*WORK TO COMPLETE*.
Would you output the entries below only from the line containing "Asp52Met and Asp56Ser overlaid" through the line containing "Q: Binder Tyr58", exactly as they stand and with both ends included?

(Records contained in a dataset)
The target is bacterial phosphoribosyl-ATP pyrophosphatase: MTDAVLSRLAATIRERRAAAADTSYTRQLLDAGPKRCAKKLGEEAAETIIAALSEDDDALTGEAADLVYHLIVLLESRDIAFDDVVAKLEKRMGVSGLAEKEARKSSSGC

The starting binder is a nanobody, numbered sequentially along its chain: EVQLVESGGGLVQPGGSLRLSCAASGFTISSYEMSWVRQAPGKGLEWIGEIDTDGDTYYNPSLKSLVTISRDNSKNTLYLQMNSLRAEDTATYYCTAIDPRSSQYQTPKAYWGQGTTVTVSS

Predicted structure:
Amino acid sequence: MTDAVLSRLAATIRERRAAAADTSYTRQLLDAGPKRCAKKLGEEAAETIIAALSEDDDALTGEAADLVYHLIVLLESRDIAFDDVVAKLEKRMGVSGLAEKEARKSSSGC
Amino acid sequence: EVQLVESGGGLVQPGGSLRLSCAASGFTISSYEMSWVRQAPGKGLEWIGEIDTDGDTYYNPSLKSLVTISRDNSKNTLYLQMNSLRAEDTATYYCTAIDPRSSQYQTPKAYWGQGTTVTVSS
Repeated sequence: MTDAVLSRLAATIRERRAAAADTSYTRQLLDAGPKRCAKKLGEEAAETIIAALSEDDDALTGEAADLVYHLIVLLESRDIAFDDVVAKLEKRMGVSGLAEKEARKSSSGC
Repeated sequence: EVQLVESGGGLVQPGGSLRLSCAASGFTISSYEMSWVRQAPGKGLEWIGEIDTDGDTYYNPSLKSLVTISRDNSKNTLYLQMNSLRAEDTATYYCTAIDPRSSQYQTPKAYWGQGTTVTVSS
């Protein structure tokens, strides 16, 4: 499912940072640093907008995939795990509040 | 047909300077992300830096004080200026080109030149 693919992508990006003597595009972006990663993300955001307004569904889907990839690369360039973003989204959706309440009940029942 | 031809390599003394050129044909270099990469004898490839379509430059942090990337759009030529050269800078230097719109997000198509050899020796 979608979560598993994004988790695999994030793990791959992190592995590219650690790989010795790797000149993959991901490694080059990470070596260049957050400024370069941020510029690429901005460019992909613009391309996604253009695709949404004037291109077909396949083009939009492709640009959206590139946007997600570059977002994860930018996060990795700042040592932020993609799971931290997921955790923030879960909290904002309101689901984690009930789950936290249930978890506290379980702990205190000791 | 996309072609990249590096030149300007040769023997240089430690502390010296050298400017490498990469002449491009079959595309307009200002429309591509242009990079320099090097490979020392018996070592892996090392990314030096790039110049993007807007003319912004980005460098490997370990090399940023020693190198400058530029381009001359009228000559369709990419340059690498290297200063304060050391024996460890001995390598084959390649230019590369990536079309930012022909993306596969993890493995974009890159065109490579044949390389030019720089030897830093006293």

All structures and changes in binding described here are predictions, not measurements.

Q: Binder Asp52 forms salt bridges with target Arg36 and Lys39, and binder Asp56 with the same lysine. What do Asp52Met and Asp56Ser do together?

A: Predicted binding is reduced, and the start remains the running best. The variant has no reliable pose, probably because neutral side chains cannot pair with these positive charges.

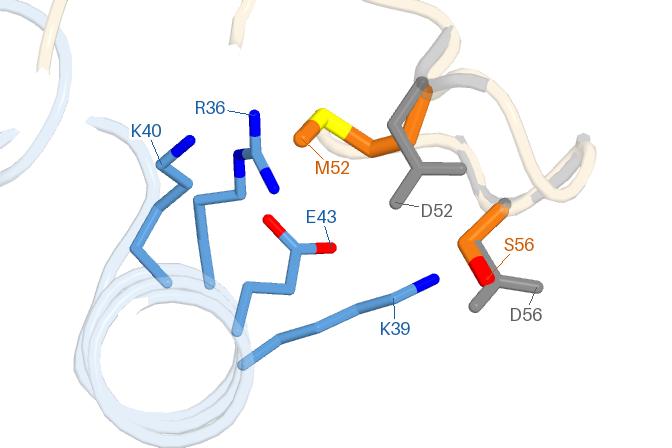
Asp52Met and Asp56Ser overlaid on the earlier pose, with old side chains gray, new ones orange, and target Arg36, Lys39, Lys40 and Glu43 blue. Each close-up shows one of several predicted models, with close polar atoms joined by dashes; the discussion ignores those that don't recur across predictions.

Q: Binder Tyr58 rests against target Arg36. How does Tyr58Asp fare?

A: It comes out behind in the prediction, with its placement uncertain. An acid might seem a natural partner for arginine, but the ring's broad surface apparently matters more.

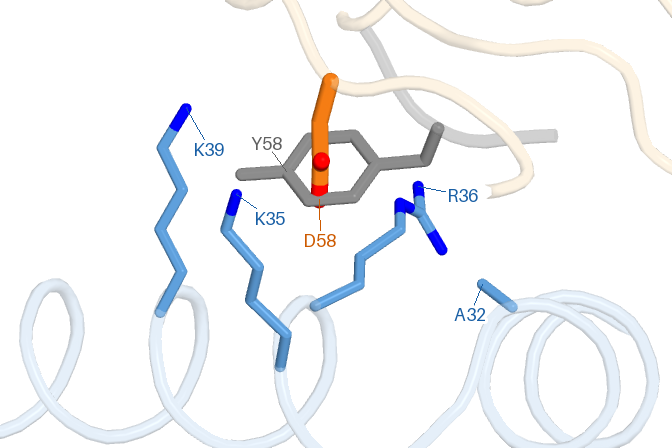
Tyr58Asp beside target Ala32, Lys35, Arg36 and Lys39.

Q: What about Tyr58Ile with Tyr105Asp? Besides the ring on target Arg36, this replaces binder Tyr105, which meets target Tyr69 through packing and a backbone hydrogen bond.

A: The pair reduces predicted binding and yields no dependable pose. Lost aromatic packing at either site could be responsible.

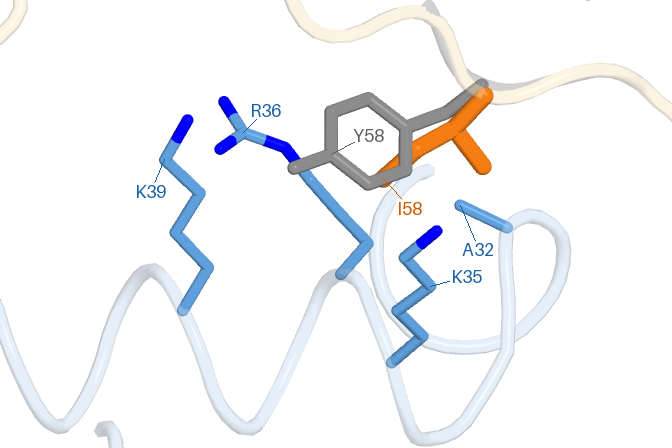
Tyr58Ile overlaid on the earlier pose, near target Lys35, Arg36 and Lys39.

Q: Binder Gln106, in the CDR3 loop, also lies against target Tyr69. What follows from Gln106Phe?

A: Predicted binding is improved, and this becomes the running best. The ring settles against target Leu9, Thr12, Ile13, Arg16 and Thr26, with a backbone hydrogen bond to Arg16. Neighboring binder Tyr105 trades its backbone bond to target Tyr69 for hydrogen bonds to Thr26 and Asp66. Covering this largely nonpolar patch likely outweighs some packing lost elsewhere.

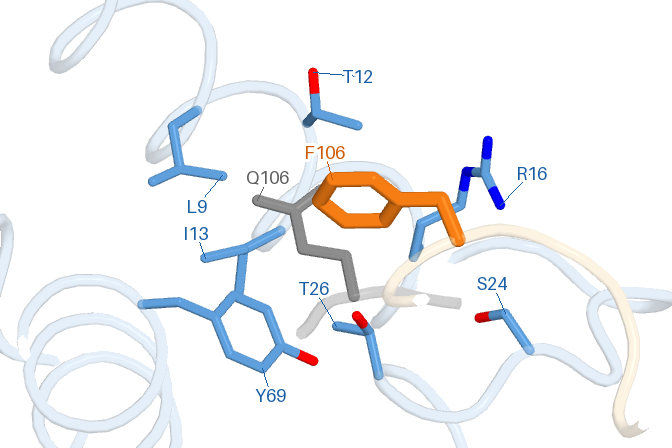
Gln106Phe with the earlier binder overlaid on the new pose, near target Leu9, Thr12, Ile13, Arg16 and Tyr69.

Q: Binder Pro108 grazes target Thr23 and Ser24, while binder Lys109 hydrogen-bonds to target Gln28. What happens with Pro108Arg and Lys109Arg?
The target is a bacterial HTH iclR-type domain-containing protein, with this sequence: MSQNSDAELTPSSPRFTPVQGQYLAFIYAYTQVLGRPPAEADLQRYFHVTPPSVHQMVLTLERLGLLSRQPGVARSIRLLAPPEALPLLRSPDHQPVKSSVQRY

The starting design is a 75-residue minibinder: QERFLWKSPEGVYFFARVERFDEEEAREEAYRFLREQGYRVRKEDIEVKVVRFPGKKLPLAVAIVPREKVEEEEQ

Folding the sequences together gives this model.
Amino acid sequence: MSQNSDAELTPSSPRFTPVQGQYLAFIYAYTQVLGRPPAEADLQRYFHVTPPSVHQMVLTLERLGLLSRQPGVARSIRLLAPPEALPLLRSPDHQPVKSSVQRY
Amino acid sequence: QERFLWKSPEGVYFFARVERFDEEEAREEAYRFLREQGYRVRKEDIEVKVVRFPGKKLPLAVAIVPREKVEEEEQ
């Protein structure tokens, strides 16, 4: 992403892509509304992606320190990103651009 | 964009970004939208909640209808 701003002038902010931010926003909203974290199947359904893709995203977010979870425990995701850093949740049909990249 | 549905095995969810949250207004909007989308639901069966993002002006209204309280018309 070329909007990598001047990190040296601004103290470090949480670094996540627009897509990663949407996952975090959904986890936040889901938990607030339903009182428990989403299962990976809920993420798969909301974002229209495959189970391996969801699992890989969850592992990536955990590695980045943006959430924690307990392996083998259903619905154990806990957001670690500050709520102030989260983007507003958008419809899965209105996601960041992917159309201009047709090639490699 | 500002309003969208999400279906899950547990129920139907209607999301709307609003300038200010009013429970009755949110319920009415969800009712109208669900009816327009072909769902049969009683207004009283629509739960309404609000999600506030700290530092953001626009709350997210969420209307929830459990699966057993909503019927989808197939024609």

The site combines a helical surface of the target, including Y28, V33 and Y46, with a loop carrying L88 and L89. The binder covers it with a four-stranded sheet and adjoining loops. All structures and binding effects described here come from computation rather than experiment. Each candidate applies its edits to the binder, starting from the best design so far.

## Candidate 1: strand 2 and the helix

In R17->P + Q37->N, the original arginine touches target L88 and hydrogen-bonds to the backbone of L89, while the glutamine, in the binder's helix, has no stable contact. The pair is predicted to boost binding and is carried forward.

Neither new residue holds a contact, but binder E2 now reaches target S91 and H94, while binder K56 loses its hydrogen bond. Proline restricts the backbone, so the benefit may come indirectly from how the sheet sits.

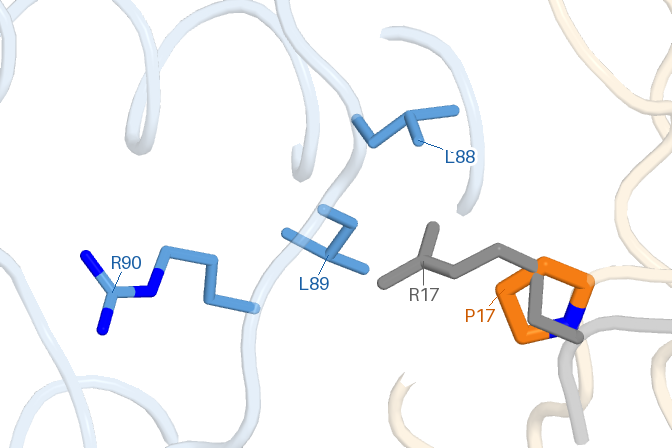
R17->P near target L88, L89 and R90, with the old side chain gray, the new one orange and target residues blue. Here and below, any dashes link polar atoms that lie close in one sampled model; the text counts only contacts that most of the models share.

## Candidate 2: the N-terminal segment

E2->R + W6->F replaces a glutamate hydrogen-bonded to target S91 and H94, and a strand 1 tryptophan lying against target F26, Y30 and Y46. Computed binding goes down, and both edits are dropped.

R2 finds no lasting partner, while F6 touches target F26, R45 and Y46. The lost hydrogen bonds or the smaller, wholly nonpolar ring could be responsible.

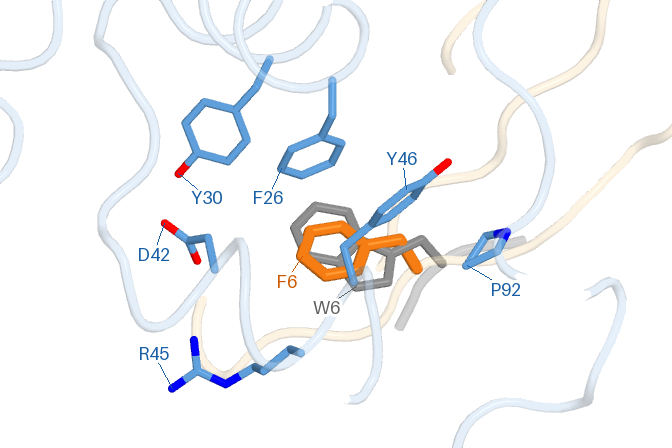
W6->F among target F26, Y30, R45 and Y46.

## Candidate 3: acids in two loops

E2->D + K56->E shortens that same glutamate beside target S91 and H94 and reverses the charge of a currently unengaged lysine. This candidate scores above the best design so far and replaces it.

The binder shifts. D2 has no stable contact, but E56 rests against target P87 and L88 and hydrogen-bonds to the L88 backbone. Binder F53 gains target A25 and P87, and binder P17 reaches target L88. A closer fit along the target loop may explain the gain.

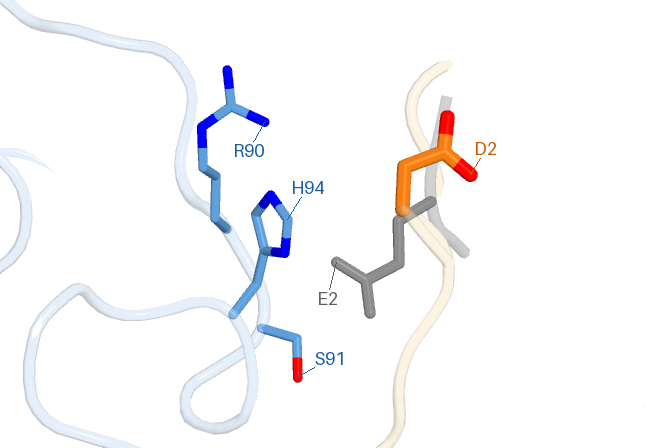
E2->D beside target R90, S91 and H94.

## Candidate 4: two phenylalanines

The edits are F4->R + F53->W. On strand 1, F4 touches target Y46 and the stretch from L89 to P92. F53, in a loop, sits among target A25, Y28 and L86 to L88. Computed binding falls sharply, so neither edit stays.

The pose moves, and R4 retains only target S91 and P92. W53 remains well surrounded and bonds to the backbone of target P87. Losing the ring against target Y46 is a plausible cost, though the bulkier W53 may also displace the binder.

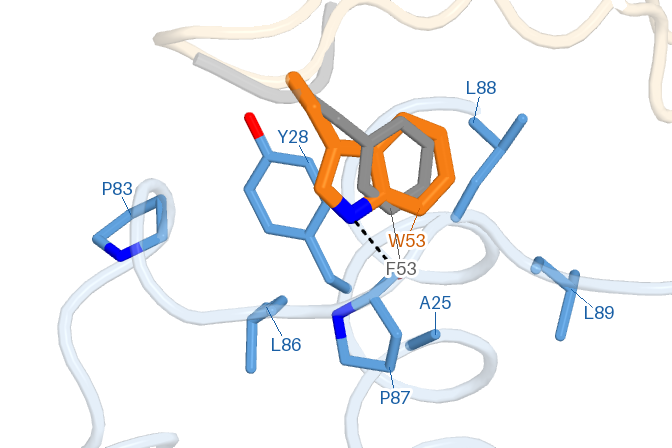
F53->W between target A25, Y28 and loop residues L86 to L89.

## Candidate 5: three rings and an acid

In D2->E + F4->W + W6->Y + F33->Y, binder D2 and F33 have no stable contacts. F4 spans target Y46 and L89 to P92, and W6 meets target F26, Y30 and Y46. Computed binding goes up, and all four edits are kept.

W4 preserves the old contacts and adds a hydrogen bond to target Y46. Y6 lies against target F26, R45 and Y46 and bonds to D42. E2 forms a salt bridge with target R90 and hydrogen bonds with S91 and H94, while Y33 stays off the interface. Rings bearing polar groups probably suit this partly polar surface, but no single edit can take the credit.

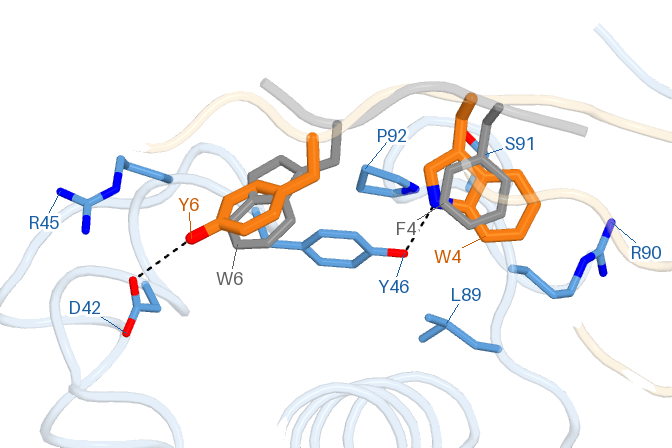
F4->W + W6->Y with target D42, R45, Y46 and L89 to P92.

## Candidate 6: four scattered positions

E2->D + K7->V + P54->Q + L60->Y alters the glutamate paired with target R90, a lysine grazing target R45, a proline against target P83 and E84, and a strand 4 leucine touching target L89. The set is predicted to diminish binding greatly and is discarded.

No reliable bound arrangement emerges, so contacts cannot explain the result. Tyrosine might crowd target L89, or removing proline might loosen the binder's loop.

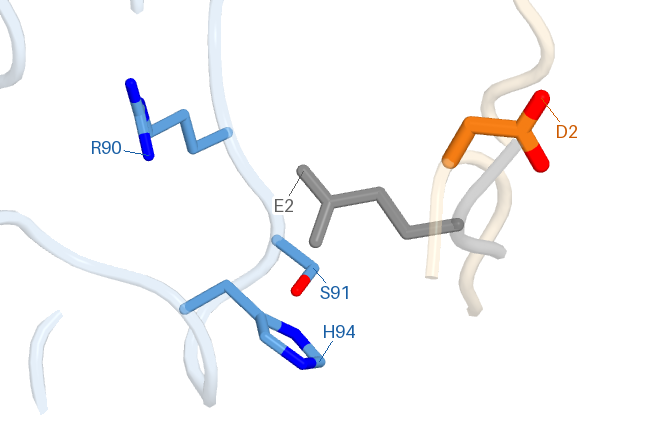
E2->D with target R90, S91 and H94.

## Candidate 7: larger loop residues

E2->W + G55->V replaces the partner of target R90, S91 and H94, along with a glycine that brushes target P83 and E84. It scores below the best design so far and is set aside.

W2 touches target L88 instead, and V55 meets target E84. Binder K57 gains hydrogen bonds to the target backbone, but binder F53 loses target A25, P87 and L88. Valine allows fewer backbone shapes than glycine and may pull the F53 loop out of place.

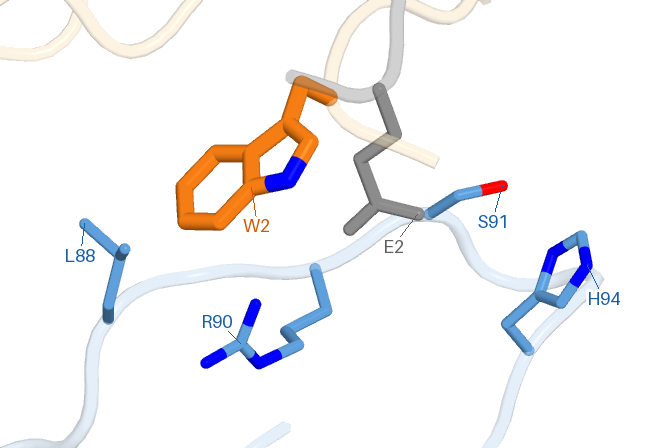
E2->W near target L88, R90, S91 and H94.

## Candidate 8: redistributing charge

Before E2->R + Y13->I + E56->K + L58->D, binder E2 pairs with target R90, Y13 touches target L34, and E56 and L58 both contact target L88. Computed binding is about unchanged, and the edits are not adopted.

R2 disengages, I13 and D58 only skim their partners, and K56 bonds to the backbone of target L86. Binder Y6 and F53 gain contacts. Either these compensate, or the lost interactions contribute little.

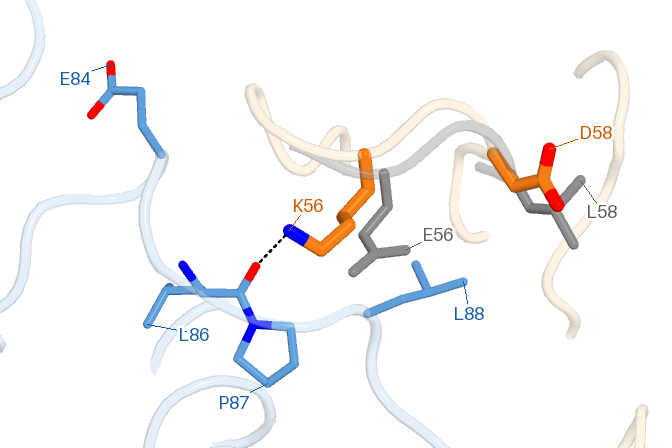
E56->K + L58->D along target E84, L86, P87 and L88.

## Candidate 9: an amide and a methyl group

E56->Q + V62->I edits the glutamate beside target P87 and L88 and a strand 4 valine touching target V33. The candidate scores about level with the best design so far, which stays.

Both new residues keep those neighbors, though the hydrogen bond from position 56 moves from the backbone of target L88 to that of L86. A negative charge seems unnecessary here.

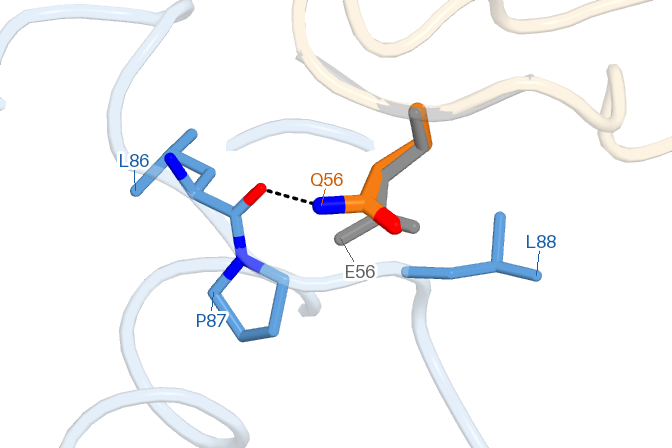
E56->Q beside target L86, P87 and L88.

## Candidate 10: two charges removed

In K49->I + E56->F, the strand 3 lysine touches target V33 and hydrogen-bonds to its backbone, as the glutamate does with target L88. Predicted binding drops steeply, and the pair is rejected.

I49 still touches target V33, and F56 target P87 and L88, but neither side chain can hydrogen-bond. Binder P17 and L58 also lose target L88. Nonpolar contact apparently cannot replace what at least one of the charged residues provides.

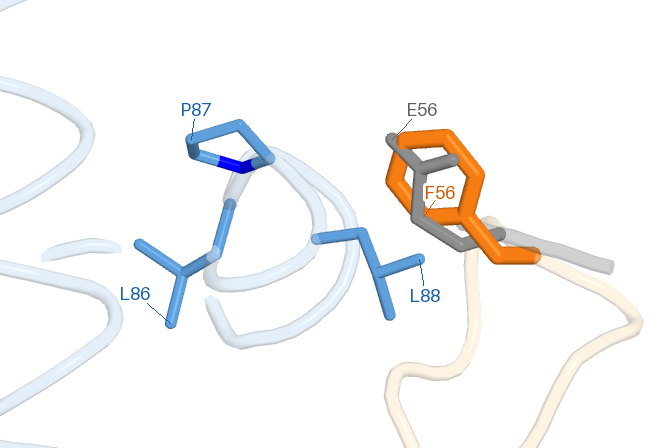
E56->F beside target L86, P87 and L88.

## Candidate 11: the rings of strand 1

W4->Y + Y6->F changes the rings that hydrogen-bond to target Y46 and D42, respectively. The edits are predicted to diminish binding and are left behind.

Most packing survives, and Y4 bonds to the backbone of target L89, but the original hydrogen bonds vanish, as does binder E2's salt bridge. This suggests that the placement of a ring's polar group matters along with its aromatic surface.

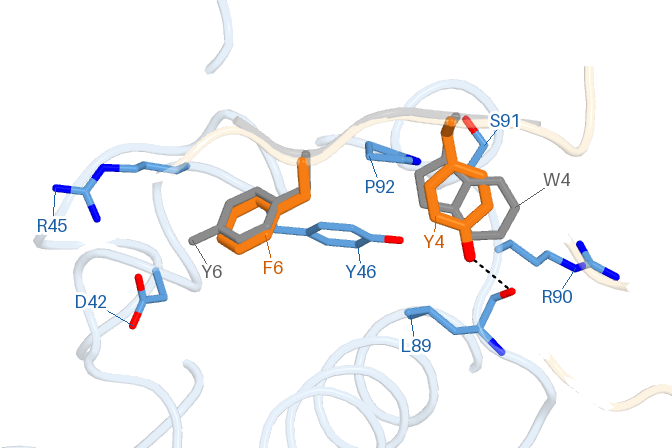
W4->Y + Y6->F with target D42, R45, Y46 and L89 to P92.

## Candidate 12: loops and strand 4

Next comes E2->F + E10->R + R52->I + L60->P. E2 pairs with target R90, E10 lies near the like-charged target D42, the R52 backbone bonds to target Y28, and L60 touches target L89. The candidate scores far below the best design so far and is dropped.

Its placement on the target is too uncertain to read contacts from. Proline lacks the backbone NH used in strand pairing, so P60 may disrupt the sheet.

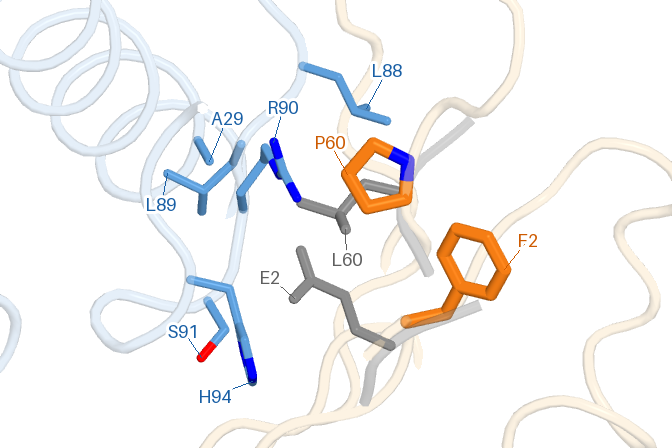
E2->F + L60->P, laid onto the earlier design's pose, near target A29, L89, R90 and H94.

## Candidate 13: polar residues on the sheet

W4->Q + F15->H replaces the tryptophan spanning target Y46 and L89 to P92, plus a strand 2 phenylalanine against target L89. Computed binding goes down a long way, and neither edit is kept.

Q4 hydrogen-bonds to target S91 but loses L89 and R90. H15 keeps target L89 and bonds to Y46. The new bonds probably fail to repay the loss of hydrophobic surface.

*WORKED SOLUTION*.
Asp52Met and Asp56Ser overlaid on the earlier pose, with old side chains gray, new ones orange, and target Arg36, Lys39, Lys40 and Glu43 blue. Each close-up shows one of several predicted models, with close polar atoms joined by dashes; the discussion ignores those that don't recur across predictions.

Q: Binder Tyr58 rests against target Arg36. How does Tyr58Asp fare?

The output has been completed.